Just as the pandemic has laid bare racial disparities in health care, it has exposed disparities in who is getting vaccinated. Black people and Latinos are far more likely than whites to get infected and die of Covid-19. And in cities across the country, including here in Washington, wealthy white residents are lining up to be vaccinated in low-income Latino and Black communities.

People in underserved neighborhoods face a variety of obstacles, experts say, including registration phone lines and websites that can take hours to navigate, and a lack of transportation or time off from jobs to get to appointments. And people of color, particularly Black people, are more likely to be hesitant about getting vaccinated, in light of the history of unethical medical research in the United States.

The community health centers program is aimed at closing that gap. It will be relatively small at first; the administration is allocating one million doses for just 250 of the nation’s so-called federally qualified health centers. There are nearly 1,400 centers operating 13,000 sites serving almost 30 million patients — about one in 11 Americans, according to the Health Resources and Services Administration, which finances the program.

Over all, the pace of vaccinations is increasing, amid slow growth in supply, which continues to be a limiting factor. As of Tuesday, the seven-day average of vaccine doses administered across the United States was reported by the C.D.C. to be about 1.49 million doses a day.

When Mr. Biden became president, the federal government was shipping 8.6 million doses of vaccine to states each week. That number is about to go up to 11 million — an increase of 28 percent, Jeffrey D. Zients, Mr. Biden’s coronavirus response coordinator, told reporters Tuesday. That tracks with expected increases in manufacturing.

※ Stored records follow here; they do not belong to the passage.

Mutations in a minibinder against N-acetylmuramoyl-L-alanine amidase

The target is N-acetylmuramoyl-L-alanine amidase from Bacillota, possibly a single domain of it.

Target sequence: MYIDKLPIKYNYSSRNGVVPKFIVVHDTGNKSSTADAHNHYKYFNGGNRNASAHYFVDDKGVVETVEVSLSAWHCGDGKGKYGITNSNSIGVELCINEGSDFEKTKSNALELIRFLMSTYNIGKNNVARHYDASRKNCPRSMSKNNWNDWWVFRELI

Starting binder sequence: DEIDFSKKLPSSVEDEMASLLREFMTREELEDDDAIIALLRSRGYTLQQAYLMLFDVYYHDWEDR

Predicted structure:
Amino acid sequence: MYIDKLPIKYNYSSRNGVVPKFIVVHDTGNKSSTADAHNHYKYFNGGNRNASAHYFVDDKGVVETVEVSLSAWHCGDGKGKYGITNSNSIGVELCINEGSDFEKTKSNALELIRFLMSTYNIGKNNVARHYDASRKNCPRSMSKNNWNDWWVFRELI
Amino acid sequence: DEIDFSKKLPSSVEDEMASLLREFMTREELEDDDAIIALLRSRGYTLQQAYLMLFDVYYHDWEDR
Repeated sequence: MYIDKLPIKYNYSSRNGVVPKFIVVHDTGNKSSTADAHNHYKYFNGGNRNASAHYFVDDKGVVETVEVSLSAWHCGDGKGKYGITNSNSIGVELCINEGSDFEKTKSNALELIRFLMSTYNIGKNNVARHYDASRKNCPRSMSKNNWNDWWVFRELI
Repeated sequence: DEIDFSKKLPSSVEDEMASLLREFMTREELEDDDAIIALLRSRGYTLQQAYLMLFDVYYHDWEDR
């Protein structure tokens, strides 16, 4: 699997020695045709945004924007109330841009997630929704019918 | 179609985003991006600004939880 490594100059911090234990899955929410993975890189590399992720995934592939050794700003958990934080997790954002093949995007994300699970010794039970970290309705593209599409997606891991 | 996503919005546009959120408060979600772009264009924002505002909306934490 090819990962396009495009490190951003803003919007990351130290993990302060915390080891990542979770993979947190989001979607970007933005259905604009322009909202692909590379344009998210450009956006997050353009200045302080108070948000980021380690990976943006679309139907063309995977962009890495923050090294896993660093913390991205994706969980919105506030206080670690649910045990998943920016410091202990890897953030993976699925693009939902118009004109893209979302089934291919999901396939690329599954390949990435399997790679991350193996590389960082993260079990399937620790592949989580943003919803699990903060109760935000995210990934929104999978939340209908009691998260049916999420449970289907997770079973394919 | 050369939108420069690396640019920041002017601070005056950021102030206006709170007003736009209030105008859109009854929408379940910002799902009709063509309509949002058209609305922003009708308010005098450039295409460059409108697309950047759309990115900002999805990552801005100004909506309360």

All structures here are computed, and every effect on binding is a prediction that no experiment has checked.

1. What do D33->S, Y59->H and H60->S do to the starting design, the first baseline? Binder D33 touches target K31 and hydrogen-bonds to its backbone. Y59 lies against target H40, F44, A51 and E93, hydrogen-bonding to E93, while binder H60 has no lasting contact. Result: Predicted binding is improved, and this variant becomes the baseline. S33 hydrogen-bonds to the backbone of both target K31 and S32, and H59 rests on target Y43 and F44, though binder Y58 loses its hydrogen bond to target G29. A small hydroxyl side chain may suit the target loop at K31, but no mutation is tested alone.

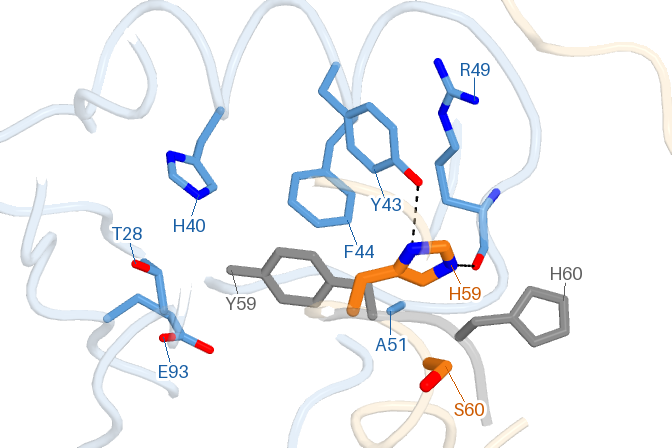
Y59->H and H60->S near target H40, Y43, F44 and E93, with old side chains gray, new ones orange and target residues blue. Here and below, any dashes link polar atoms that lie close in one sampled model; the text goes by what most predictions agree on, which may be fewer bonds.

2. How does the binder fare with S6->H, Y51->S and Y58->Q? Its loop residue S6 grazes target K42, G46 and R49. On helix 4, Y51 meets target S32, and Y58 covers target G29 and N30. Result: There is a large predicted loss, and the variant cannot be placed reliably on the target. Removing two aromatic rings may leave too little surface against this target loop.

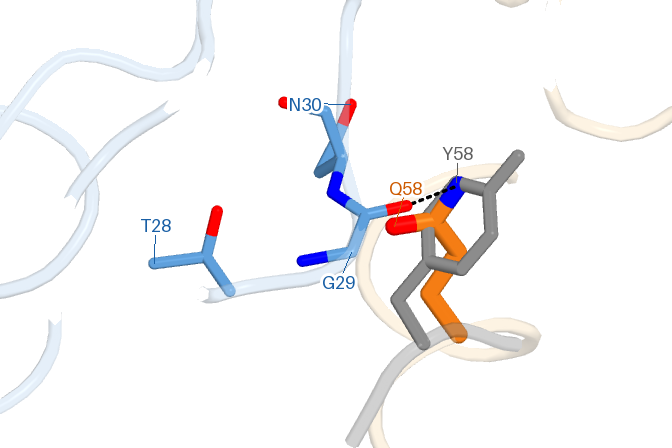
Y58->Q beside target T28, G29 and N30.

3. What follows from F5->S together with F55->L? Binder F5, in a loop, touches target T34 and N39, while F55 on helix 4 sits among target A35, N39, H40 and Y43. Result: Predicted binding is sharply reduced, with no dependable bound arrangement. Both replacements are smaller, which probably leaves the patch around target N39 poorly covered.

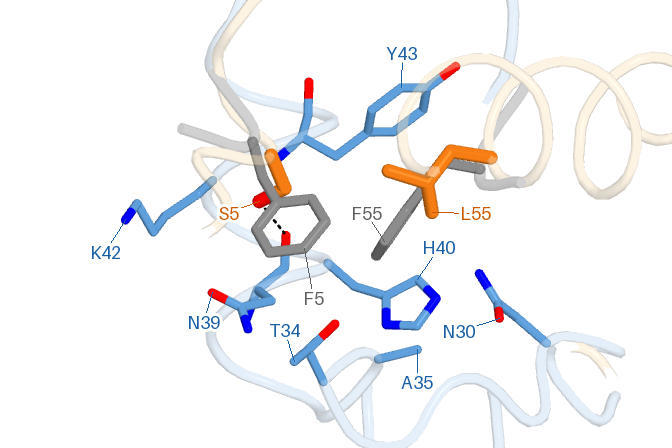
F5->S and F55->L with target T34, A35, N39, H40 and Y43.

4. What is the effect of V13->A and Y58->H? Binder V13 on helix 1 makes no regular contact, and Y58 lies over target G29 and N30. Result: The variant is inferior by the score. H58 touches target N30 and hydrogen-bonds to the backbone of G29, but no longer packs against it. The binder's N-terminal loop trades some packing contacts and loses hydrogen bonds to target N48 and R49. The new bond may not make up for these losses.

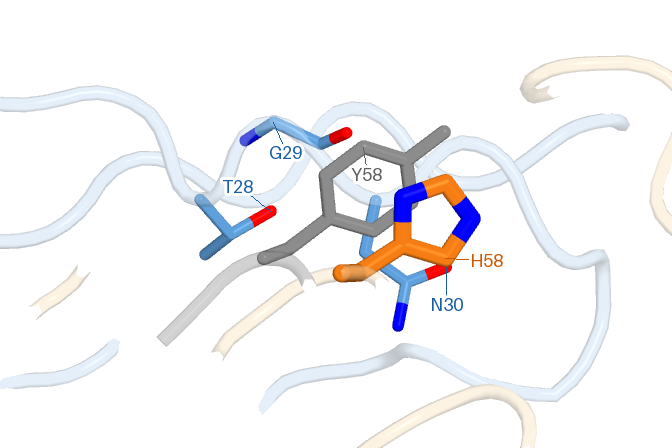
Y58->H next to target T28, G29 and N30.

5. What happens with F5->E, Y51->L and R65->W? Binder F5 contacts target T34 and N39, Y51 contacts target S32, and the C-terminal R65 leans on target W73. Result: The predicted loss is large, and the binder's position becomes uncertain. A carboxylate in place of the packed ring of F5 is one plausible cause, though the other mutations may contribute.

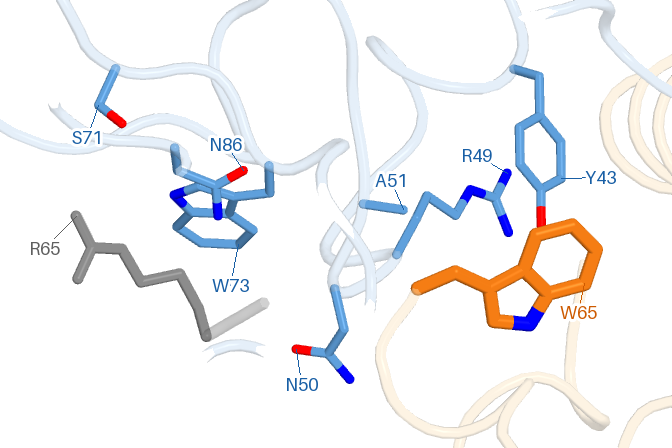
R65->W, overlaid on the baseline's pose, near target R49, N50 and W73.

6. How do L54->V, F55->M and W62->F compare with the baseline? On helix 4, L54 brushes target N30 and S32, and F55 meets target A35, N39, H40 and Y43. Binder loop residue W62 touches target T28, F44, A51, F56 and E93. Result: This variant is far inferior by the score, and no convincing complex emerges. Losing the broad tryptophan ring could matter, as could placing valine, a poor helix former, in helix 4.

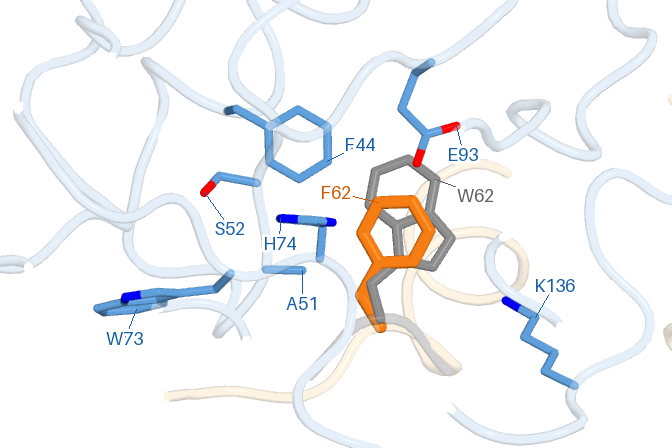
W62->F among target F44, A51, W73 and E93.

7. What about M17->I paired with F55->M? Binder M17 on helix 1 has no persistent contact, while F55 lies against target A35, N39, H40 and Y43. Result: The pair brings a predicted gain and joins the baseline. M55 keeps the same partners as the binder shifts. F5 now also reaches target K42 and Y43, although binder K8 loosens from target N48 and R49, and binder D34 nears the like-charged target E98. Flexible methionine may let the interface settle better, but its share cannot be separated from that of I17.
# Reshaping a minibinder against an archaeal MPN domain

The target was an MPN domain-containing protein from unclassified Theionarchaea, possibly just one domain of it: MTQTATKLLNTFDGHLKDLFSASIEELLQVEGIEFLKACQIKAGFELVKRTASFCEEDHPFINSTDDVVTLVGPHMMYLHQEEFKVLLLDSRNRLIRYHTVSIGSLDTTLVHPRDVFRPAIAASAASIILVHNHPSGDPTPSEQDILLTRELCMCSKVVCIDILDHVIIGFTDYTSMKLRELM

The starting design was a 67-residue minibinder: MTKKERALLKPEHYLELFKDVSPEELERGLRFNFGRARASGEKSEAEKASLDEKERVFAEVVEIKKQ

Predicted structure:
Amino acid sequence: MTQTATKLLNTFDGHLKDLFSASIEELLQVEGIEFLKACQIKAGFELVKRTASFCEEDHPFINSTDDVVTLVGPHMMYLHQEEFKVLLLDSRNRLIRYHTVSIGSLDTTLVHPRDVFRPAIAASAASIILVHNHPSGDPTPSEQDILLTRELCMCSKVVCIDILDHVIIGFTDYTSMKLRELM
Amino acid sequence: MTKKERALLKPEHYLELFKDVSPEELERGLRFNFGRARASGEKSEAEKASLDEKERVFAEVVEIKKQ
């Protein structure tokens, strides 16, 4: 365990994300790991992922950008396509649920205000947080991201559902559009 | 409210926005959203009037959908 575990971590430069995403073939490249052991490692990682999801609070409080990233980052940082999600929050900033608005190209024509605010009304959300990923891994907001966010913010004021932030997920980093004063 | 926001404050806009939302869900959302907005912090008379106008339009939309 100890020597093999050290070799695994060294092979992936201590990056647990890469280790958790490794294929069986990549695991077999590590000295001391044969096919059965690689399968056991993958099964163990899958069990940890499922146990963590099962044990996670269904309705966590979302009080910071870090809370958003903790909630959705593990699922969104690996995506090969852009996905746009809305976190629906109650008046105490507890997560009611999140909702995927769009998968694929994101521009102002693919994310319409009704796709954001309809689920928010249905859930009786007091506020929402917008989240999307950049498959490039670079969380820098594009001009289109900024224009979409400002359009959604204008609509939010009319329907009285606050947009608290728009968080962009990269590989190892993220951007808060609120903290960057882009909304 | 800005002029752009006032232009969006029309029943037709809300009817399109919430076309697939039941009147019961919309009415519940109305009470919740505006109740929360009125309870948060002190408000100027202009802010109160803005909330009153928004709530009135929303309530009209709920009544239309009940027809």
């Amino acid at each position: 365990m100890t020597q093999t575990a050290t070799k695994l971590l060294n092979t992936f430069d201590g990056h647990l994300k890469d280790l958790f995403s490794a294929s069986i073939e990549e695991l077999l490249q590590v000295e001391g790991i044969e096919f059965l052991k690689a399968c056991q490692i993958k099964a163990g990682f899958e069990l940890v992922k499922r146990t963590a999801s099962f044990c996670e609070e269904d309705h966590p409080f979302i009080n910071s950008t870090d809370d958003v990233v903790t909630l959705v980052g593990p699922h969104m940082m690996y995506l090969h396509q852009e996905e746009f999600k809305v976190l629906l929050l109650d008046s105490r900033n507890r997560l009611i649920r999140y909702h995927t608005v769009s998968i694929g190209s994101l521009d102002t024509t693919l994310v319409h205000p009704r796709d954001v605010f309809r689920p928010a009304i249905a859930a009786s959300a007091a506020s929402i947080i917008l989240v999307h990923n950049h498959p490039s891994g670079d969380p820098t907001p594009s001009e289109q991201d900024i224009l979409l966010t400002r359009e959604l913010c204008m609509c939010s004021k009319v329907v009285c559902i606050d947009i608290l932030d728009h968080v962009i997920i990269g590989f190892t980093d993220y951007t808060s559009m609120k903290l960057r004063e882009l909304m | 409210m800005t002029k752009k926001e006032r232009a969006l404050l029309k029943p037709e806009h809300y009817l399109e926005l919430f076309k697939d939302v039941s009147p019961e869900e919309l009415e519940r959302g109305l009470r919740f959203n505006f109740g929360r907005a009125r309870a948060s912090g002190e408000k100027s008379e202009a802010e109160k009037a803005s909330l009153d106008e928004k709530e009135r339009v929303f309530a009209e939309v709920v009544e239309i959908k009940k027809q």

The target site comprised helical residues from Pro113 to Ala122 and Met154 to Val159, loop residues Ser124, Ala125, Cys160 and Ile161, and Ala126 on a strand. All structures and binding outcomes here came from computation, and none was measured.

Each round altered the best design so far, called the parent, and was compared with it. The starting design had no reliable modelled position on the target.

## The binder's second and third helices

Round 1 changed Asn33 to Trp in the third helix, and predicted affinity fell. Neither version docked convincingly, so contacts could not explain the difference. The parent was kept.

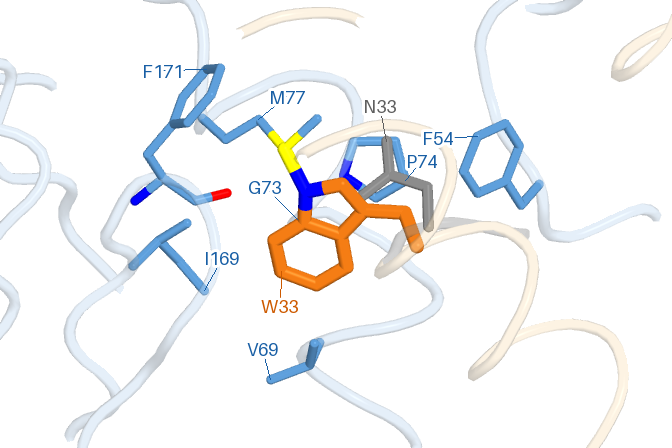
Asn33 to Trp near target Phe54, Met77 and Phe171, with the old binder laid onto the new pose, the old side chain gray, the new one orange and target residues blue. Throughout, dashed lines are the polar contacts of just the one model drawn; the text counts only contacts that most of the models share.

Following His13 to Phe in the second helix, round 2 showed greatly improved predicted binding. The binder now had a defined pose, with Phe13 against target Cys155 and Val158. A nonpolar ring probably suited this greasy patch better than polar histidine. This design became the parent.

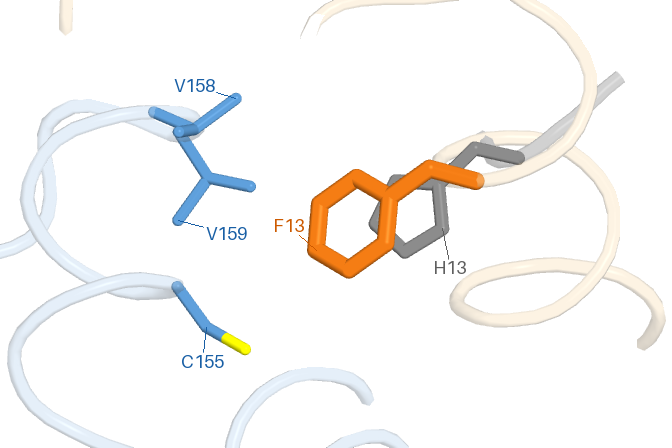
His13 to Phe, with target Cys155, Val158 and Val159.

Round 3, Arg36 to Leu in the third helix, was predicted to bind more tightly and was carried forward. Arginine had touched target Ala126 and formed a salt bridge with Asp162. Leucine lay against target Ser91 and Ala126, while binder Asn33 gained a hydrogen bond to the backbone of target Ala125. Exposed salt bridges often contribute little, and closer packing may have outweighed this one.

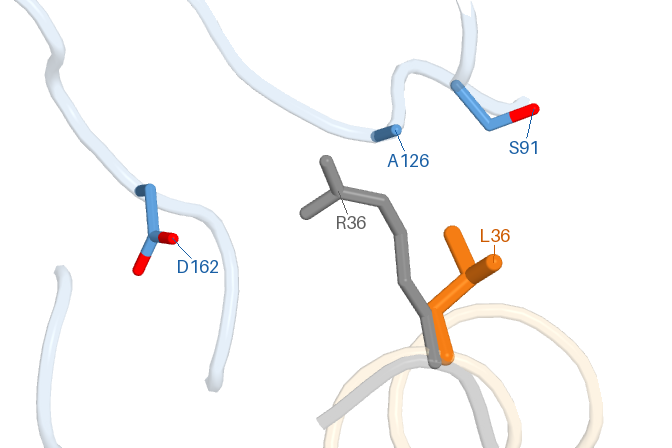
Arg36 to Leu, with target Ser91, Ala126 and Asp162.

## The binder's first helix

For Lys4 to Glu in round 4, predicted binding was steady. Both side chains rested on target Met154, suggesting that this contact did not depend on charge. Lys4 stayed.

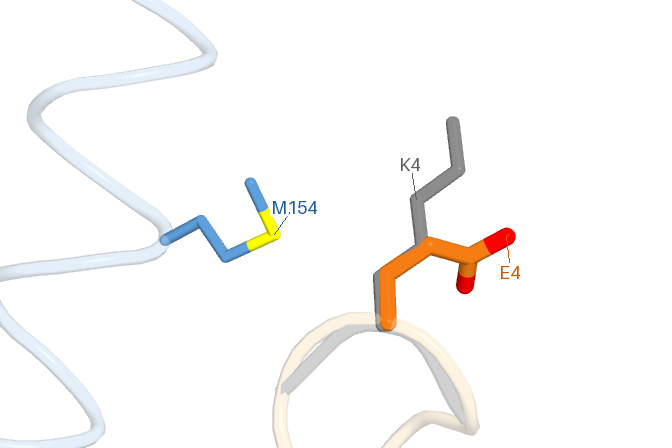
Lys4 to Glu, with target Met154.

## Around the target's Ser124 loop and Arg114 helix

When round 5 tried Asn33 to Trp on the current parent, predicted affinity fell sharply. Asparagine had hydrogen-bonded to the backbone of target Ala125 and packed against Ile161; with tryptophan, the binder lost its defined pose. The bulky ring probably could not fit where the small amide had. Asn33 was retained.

The one million doses to the community clinics will be in addition to the supply being sent to the states. Separately, the White House announced last week that on Thursday, the administration will begin shipping an additional one million doses to 6,500 pharmacies.

Administering vaccines and gathering data is the responsibility of the states; each state has its own “immunization registry,” though they vary in sophistication. Even before the first coronavirus vaccines received emergency authorization, the C.D.C. required states to sign “data use agreements” agreeing to share information about those vaccinated, including their race and ethnicity. Such data is supposed to be anonymized to protect privacy.

But some states balked. Seven states — including California, North Dakota, Texas and Vermont — are either sharing aggregate race and ethnicity data or refusing to share such data at all, according to researchers at Columbia University’s Brown Institute for Media Innovation and the COVID Tracking Project, which have collected 35 of the data use agreements.

Some states, like Montana and Texas, have opt-in requirements for patient health information to be disclosed, “creating a significant data gap in the process,” the researchers wrote. Idaho doesn’t collect race and ethnicity data, and other states, including New York, “have been secretive about the data they are withholding,” the researchers said.

In an interview last week, Gov. Andrew M. Cuomo of New York said he at first resisted signing the data use agreement because the Trump administration was asking for “all the indicators of immigration,” including Social Security numbers and driver’s license information, which he viewed as an effort to build “a potential list of targets” for deportation.

But once he was assured the information would be anonymized, Governor Cuomo said, he signed.